* _Problem requirements_
Whenever a line below mentions the word "Starting", that line should be copied.

* _Data supplied_
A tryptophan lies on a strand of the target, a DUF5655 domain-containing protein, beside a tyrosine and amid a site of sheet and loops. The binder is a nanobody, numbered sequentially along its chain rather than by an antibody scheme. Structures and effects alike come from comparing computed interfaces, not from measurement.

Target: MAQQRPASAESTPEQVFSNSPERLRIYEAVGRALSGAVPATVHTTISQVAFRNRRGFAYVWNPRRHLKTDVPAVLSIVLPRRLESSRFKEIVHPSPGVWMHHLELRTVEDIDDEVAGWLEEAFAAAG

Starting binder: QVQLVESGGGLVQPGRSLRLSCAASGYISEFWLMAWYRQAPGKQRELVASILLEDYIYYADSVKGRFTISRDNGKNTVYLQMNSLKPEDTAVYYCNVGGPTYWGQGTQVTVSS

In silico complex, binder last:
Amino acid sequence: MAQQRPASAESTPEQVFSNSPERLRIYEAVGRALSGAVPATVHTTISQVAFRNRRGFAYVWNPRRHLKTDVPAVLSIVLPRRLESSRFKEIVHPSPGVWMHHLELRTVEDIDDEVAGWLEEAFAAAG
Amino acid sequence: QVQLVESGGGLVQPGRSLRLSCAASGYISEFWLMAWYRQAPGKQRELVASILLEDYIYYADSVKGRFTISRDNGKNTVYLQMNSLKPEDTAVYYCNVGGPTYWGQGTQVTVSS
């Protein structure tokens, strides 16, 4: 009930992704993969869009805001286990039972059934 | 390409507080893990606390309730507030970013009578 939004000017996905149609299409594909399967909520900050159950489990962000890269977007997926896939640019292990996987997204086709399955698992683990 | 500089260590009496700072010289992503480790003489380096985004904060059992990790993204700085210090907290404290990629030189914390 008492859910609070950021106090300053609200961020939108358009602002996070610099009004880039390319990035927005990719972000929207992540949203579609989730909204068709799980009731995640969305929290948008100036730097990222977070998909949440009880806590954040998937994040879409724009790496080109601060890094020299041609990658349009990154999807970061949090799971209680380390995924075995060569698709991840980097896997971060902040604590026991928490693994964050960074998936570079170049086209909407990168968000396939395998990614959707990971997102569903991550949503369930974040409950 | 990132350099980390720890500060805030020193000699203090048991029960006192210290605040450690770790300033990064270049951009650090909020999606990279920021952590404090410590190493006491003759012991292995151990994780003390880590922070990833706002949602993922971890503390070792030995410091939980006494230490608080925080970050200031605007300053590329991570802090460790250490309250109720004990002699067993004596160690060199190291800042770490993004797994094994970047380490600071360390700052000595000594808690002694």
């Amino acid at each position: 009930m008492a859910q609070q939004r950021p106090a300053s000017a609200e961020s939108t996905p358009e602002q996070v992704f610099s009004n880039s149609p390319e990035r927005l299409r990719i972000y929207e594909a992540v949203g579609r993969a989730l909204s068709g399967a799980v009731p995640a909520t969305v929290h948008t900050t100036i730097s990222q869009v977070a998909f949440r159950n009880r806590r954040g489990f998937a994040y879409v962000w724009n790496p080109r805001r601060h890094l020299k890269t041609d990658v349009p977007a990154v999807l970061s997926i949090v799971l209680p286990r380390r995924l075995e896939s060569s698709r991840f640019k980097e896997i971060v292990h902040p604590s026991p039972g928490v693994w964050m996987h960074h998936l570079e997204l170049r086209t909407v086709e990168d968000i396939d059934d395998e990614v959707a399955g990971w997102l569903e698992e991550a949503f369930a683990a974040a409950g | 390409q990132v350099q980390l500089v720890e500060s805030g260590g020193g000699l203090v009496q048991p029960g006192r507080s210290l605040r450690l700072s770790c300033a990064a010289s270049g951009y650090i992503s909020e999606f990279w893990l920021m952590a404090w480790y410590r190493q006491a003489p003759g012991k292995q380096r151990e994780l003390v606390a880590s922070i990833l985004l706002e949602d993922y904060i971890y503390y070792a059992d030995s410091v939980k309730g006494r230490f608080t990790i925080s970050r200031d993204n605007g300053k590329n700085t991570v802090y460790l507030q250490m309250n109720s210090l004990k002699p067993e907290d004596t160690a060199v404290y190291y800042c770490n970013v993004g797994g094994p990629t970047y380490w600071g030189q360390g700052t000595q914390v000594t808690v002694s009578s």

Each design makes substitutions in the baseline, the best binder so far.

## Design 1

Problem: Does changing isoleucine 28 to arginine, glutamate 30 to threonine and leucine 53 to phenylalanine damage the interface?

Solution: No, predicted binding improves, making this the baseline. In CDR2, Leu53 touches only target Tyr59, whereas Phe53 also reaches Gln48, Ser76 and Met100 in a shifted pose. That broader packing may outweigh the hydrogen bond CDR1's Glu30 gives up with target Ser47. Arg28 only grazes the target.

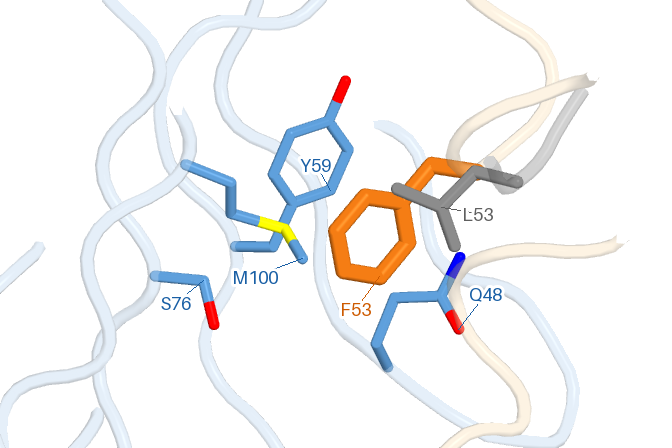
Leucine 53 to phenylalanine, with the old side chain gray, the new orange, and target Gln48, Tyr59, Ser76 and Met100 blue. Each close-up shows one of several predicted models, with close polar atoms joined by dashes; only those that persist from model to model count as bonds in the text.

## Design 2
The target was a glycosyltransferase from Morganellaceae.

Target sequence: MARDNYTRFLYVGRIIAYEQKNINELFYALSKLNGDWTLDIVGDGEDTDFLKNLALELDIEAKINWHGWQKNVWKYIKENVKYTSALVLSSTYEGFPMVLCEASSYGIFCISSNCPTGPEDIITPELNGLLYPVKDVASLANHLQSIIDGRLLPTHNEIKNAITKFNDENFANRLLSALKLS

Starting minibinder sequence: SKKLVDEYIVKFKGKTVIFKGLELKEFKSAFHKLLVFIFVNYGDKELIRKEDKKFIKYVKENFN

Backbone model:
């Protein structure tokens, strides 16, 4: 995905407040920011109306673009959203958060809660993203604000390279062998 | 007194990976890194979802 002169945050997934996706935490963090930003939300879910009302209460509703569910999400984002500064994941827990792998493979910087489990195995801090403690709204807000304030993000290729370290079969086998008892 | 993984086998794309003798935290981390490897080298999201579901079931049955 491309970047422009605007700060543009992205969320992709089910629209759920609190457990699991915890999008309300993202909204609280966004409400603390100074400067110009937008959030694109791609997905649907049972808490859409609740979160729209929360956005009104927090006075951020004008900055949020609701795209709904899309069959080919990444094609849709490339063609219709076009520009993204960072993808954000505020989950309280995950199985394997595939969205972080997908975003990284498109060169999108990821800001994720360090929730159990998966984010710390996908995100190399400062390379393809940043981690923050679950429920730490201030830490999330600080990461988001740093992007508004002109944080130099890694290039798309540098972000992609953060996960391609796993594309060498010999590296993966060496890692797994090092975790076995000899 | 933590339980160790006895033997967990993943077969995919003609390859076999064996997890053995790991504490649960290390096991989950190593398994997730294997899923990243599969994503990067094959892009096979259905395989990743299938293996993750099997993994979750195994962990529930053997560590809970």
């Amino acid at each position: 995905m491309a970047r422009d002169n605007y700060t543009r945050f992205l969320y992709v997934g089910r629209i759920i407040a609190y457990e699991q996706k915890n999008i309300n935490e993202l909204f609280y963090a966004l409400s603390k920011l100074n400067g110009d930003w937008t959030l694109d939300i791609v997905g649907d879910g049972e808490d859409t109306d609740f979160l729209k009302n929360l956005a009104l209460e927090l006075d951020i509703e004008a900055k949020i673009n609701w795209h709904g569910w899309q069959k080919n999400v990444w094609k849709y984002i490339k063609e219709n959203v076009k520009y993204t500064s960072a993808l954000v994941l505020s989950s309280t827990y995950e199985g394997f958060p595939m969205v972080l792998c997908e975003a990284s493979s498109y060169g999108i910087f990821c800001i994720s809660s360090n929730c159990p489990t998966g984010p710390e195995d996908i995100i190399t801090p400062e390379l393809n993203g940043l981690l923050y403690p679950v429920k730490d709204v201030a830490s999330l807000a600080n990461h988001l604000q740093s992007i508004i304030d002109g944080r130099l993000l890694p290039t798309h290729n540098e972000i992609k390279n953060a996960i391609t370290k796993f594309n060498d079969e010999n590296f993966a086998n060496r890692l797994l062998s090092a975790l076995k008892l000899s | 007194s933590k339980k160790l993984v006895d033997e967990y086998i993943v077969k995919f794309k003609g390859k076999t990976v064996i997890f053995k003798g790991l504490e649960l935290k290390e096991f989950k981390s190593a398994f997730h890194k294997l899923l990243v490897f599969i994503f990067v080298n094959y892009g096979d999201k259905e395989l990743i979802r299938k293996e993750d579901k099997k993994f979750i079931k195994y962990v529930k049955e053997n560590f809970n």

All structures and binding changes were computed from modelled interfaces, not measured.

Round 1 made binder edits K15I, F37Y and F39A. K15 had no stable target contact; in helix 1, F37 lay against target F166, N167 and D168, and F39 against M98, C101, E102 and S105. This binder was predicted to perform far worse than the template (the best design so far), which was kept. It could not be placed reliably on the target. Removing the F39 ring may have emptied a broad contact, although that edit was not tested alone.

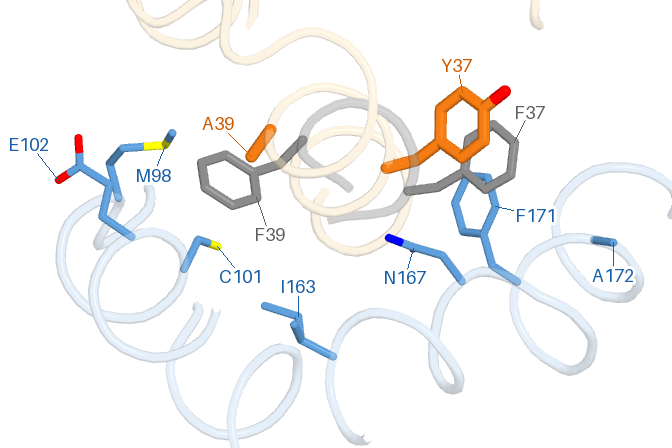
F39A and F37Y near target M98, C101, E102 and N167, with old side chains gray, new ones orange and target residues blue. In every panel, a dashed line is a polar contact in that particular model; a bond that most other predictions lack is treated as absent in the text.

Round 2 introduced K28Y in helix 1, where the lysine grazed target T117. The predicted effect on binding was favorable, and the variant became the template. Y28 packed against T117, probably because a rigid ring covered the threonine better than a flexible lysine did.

* _Solution to the exercise_
Starting binder: QVQLVESGGGLVQPGRSLRLSCAASGYISEFWLMAWYRQAPGKQRELVASILLEDYIYYADSVKGRFTISRDNGKNTVYLQMNSLKPEDTAVYYCNVGGPTYWGQGTQVTVSS
Starting minibinder sequence: SKKLVDEYIVKFKGKTVIFKGLELKEFKSAFHKLLVFIFVNYGDKELIRKEDKKFIKYVKENFN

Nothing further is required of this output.